En segundo lugar, desea compartir la verdad con los demás no solo por su interés genuino, sino también porque sabe que puede conducirlos a Dios como él mismo ha sido guiado. Muchos, aunque ciertamente no todos, los intelectuales son maestros y escritores precisamente por esta razón. Al igual que Santa Teresa de Ávila, la católica con inclinaciones intelectuales “a menudo se siente como la que tiene una gran cantidad de tesoro a su cargo y le gustaría que todos lo disfrutaran…. Te invoco, oh Señor, suplicándote que me encuentres un medio de ganar un alma para Tu servicio”.

Tercero, ha recibido estos dones para el mayor propósito de su santificación y salvación.
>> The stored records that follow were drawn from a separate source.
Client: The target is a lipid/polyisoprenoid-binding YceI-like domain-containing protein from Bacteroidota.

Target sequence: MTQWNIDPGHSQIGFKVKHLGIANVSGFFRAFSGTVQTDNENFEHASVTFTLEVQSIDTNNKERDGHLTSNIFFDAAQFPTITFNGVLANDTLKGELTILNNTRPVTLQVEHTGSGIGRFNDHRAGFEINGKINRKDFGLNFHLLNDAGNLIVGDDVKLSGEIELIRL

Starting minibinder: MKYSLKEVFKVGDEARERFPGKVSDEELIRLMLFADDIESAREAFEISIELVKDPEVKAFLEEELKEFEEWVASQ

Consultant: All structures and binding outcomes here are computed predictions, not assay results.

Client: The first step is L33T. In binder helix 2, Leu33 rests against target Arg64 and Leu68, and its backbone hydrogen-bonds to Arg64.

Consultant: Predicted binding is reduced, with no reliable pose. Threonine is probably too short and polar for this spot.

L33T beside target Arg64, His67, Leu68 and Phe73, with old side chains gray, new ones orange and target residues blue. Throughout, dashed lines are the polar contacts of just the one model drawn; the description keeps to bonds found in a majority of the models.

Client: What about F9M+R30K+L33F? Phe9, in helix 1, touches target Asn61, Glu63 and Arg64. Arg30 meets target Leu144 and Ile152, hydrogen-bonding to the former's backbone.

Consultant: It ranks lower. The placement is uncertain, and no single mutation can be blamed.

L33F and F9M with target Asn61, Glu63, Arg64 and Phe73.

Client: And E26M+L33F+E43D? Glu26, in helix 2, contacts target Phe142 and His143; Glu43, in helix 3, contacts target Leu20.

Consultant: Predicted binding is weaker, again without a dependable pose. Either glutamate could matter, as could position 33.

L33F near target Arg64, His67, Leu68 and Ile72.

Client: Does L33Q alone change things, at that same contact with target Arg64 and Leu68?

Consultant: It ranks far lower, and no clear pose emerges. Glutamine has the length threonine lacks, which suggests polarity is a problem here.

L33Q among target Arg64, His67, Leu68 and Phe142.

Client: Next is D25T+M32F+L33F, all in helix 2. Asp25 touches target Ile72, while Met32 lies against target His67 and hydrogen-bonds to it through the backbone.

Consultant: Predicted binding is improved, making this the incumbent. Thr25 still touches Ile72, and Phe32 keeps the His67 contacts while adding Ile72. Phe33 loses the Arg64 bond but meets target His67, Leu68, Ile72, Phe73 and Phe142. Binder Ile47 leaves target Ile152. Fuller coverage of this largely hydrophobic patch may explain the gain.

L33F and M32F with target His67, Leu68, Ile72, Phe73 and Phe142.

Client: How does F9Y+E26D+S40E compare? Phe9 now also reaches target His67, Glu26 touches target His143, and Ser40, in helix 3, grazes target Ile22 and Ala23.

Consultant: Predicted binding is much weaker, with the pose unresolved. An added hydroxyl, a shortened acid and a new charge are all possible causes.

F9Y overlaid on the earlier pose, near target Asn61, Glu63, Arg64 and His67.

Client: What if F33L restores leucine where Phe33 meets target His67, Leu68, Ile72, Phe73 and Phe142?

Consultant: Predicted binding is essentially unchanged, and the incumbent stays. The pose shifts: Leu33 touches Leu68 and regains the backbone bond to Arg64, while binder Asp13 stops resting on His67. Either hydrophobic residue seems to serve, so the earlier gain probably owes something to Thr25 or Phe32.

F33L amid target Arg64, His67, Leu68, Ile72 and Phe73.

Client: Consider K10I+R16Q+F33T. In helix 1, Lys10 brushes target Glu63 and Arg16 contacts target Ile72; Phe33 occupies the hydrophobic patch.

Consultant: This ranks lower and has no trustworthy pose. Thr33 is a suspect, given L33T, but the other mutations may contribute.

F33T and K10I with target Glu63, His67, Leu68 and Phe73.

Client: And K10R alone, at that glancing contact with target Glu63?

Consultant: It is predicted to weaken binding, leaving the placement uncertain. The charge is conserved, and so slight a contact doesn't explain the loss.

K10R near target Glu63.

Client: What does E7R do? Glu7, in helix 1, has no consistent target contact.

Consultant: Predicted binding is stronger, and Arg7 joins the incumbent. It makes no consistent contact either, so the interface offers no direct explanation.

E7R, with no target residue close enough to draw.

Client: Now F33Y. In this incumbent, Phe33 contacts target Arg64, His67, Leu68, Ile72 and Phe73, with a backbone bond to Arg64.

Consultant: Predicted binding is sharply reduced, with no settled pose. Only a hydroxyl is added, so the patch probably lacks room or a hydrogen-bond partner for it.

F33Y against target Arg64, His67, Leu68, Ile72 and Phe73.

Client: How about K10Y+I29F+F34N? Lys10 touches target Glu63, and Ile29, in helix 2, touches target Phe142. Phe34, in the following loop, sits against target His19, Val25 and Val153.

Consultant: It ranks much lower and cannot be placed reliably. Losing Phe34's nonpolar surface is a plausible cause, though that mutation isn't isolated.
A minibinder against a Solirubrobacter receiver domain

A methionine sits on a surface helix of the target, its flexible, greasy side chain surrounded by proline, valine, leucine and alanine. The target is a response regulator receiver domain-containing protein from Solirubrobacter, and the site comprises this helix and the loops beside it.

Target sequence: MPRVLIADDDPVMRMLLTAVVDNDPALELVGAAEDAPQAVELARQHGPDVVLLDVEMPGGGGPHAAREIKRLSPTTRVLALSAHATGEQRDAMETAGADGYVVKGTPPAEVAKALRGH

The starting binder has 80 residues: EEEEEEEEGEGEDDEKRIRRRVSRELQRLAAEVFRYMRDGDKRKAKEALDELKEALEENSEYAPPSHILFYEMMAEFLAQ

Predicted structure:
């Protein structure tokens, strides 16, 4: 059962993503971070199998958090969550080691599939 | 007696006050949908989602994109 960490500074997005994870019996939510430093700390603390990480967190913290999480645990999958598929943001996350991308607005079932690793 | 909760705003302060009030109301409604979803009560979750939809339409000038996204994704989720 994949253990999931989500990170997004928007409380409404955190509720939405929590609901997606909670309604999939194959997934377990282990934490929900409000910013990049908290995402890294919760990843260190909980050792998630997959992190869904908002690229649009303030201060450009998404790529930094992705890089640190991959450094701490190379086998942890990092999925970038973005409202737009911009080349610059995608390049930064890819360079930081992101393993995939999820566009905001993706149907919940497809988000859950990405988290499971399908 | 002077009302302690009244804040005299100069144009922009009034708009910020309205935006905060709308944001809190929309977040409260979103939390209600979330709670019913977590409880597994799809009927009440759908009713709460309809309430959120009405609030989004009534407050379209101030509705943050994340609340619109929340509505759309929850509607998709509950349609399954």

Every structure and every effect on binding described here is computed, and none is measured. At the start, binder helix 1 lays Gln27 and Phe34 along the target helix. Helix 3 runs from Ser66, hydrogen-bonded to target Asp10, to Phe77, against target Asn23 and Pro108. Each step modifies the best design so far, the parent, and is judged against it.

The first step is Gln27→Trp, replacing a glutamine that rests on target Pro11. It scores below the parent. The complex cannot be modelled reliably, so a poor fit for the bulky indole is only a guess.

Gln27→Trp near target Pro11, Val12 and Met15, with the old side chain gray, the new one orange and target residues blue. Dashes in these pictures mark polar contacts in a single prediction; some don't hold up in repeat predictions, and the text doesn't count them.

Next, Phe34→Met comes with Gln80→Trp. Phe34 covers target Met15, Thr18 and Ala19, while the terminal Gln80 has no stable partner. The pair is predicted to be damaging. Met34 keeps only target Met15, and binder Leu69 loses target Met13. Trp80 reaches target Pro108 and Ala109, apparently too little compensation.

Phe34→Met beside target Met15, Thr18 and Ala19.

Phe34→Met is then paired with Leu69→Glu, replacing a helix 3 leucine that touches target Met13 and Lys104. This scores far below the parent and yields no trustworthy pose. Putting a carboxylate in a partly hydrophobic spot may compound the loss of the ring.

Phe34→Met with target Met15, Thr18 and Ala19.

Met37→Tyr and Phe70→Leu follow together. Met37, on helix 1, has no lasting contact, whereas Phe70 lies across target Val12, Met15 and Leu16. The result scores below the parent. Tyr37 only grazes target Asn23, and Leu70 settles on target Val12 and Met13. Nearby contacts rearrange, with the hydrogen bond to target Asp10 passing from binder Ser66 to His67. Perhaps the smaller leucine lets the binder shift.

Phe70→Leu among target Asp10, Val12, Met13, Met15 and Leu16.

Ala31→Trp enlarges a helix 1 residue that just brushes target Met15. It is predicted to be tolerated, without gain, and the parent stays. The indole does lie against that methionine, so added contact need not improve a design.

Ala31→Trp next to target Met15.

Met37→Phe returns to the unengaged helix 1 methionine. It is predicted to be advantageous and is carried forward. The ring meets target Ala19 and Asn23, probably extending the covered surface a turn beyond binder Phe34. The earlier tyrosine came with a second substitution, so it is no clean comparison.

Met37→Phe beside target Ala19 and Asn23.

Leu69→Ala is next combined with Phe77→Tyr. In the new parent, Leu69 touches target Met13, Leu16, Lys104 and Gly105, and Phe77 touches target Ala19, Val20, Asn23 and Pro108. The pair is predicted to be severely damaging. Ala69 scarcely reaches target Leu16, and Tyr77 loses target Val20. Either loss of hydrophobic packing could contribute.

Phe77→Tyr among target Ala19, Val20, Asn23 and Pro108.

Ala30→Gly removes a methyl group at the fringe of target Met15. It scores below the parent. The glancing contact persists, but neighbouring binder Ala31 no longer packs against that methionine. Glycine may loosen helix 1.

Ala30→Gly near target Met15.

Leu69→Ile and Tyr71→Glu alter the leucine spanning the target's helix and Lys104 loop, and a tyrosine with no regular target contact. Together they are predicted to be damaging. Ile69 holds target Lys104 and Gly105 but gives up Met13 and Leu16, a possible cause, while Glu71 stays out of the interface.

El Padre Sertillanges sugiere que “la santidad y la intelectualidad son de la misma esencia” porque la verdad es la santidad de la mente; lo conserva; ya que la santidad es la verdad de la vida y tiende a fortalecerla para este mundo y para el otro.”

Lo mejor de todo es que el católico con inclinaciones intelectuales persigue más y más conocimiento siempre en vista de la lección de Santo Tomás de Aquino, quien cerca del final de su vida tuvo una visión mística, después de la cual nunca volvió a escribir. “Todo lo que he escrito es paja comparado con lo que he visto”. Si los libros del Doctor Angélico, algunas de las más grandes exploraciones de Dios y el universo jamás compuestas, son mera paja en comparación con la realidad que vio, entonces debemos regocijarnos de que el camino del conocimiento y los caminos de la verdad conducen, si mantenemos el rumbo. , a la Visión Beatífica—la meta de todos los dones espirituales.